From the entries below, give the number of lines where the word "Acidobacteriaceae" occurs, and nothing else.

** Opening SUPPLIED RECORDS block **

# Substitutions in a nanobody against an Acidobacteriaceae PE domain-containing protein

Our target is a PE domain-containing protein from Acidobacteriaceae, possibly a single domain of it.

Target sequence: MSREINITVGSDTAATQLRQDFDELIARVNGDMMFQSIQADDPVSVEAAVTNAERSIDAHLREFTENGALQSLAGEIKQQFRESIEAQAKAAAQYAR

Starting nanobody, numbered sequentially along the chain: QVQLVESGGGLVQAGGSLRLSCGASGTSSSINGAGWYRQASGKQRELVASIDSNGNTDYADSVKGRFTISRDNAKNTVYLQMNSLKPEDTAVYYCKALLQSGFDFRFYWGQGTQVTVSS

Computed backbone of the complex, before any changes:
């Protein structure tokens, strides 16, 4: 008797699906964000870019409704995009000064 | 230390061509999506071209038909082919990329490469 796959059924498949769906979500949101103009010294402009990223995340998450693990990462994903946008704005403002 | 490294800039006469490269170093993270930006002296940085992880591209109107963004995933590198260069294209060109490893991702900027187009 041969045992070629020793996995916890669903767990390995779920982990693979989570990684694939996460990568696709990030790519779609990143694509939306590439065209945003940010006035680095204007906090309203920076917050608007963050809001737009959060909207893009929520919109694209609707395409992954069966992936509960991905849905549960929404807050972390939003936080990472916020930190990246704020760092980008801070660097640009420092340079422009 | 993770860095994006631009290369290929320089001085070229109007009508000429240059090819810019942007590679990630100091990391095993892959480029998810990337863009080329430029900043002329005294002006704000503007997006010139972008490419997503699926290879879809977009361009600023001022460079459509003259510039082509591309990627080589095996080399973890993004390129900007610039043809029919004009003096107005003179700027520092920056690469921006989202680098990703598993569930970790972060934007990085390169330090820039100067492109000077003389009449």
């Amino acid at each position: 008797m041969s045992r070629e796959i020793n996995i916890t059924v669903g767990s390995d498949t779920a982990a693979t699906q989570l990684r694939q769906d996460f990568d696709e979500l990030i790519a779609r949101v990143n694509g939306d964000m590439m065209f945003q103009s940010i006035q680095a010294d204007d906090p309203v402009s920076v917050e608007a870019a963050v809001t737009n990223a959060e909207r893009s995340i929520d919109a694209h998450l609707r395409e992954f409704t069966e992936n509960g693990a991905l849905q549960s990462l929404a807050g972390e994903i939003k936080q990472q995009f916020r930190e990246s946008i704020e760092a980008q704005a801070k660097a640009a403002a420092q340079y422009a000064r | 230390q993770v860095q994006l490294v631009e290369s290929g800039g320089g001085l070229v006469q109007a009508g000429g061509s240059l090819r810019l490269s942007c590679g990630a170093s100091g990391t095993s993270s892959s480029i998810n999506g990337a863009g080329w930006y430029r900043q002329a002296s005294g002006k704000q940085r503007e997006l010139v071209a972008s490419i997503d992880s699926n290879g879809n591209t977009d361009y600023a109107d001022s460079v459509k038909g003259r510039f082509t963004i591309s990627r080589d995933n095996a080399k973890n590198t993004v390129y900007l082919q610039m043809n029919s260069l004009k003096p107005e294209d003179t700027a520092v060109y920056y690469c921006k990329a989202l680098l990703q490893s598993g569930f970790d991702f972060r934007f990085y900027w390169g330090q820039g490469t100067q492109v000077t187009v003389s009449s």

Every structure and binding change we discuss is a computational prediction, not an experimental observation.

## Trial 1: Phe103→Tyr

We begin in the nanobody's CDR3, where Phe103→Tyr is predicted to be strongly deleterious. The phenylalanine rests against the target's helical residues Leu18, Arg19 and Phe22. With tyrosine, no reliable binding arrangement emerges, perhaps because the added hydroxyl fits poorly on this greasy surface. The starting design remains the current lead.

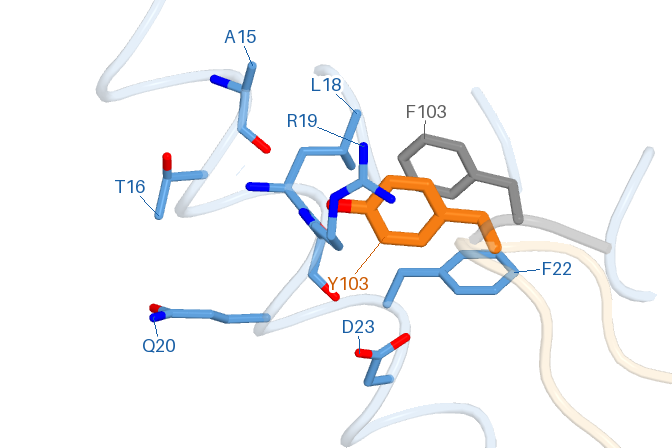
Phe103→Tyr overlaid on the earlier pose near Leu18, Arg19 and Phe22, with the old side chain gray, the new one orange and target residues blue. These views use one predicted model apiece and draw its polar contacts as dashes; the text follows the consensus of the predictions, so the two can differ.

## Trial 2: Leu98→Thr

** Closing SUPPLIED RECORDS block **

SOLUTION TO THIS PROBLEM >> 2